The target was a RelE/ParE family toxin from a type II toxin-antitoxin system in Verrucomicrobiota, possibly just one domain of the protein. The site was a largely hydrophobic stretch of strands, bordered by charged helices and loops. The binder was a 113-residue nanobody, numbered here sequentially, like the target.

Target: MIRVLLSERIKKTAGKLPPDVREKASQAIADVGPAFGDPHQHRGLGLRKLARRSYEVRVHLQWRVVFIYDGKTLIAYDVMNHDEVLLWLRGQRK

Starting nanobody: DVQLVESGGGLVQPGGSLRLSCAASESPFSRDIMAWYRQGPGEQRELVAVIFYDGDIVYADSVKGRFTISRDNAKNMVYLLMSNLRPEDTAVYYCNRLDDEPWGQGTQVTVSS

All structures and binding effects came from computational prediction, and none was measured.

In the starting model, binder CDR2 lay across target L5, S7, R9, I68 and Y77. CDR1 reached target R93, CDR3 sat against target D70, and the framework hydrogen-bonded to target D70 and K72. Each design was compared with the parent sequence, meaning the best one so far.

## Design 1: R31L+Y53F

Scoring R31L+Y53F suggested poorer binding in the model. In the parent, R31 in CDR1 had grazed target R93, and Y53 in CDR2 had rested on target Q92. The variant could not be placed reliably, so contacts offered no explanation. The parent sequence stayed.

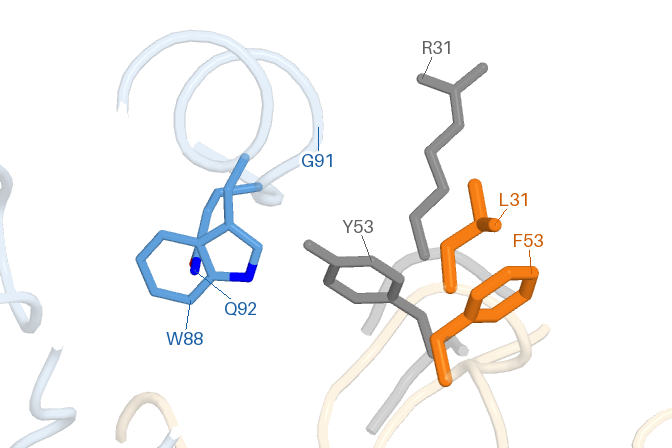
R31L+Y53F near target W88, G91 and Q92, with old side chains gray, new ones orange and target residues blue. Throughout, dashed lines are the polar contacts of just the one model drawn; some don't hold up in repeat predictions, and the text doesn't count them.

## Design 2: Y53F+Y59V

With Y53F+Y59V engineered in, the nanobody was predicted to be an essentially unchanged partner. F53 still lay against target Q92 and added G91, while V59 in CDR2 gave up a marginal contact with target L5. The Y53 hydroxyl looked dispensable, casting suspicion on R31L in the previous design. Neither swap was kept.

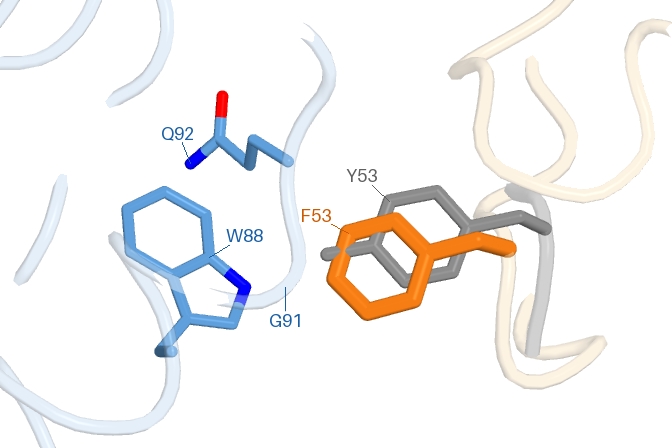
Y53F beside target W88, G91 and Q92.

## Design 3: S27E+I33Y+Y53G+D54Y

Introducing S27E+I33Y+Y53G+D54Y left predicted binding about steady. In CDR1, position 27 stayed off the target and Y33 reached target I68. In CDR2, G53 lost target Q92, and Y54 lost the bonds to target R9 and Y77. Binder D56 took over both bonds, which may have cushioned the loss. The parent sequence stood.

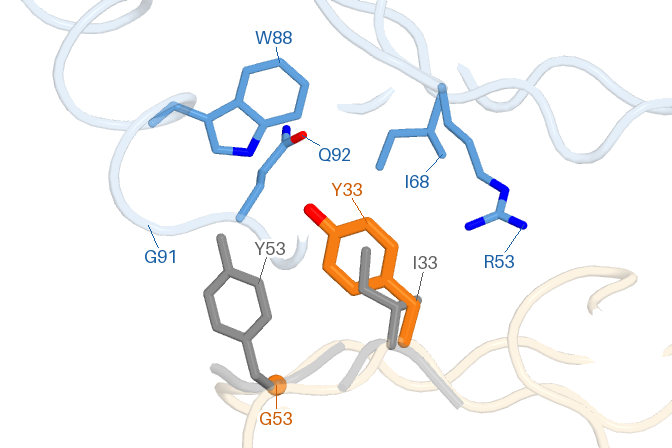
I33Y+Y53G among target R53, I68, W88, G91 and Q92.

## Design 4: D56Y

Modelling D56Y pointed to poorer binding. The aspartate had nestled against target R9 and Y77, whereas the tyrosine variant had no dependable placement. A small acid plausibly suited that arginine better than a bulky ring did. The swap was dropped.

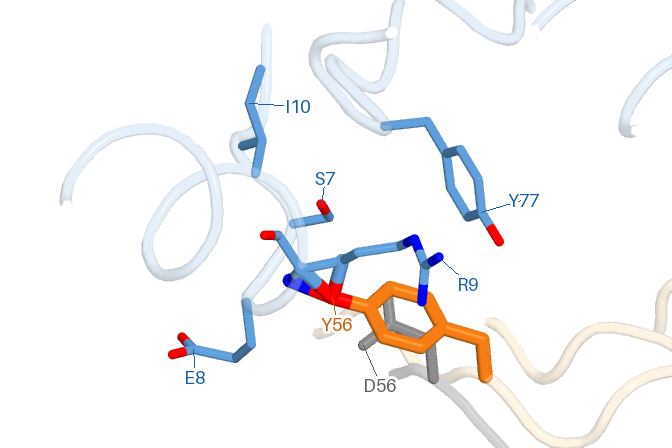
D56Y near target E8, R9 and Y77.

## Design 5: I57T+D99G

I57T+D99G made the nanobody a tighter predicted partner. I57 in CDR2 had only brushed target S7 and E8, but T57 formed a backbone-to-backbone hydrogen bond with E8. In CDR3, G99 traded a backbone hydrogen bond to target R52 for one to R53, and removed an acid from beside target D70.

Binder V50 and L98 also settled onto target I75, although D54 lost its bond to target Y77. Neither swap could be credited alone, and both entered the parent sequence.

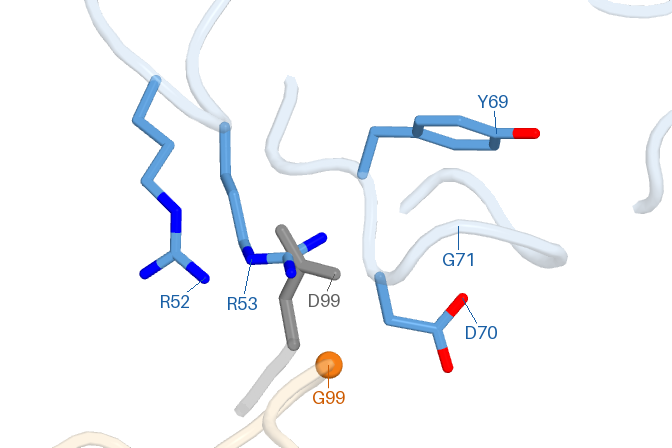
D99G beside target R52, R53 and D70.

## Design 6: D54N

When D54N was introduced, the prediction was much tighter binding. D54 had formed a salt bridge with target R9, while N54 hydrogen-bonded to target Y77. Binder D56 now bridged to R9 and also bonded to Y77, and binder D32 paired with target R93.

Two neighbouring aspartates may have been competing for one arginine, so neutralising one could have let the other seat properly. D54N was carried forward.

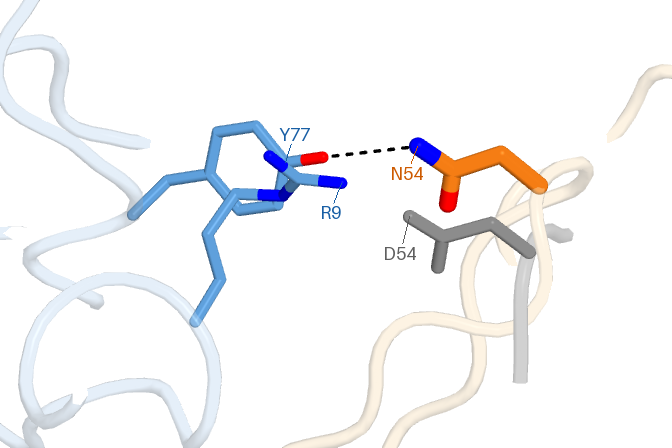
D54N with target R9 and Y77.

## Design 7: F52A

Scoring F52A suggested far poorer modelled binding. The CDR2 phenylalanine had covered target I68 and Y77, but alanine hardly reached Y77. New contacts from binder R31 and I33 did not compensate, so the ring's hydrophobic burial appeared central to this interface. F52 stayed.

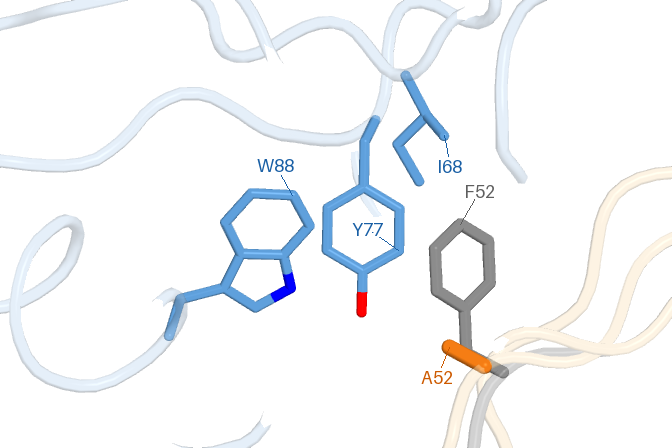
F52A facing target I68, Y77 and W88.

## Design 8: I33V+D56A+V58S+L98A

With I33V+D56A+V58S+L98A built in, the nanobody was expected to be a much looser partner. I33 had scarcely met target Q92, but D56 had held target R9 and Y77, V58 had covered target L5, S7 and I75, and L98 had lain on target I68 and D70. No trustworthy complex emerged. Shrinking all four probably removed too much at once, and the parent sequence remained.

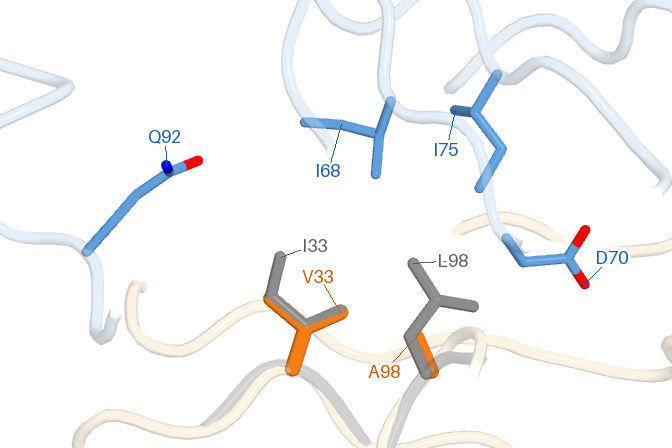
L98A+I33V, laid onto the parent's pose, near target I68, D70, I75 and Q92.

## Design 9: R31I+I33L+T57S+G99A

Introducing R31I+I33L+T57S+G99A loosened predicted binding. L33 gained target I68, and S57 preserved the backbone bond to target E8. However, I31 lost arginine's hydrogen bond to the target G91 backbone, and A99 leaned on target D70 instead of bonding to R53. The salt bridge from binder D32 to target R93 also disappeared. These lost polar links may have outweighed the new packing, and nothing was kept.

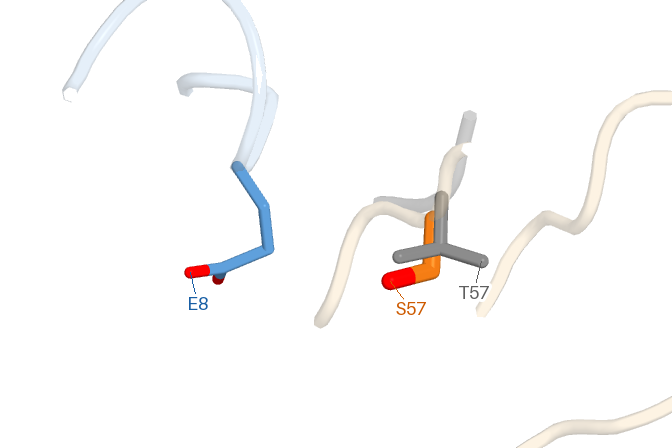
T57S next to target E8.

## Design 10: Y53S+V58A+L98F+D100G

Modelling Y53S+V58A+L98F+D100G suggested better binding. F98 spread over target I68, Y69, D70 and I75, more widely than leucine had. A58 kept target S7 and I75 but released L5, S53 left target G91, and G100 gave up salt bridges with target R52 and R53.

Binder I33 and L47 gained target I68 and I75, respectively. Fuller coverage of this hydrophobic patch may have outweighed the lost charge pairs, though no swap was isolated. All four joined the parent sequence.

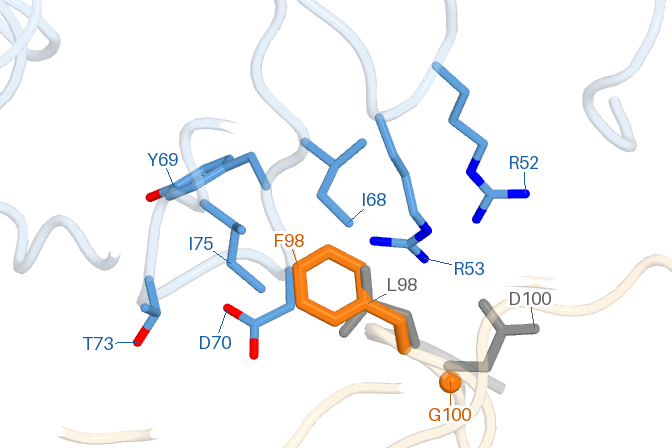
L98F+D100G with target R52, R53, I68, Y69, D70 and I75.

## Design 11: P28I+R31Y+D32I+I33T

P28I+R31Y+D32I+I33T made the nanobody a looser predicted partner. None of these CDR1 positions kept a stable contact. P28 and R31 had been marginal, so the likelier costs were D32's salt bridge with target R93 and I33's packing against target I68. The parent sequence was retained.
§
YOUR ASSIGNMENT — Each line that includes the word "onto" counts once; report how many such lines the entries have, and nothing else.

SOLUTION FOR THIS PROBLEM — 2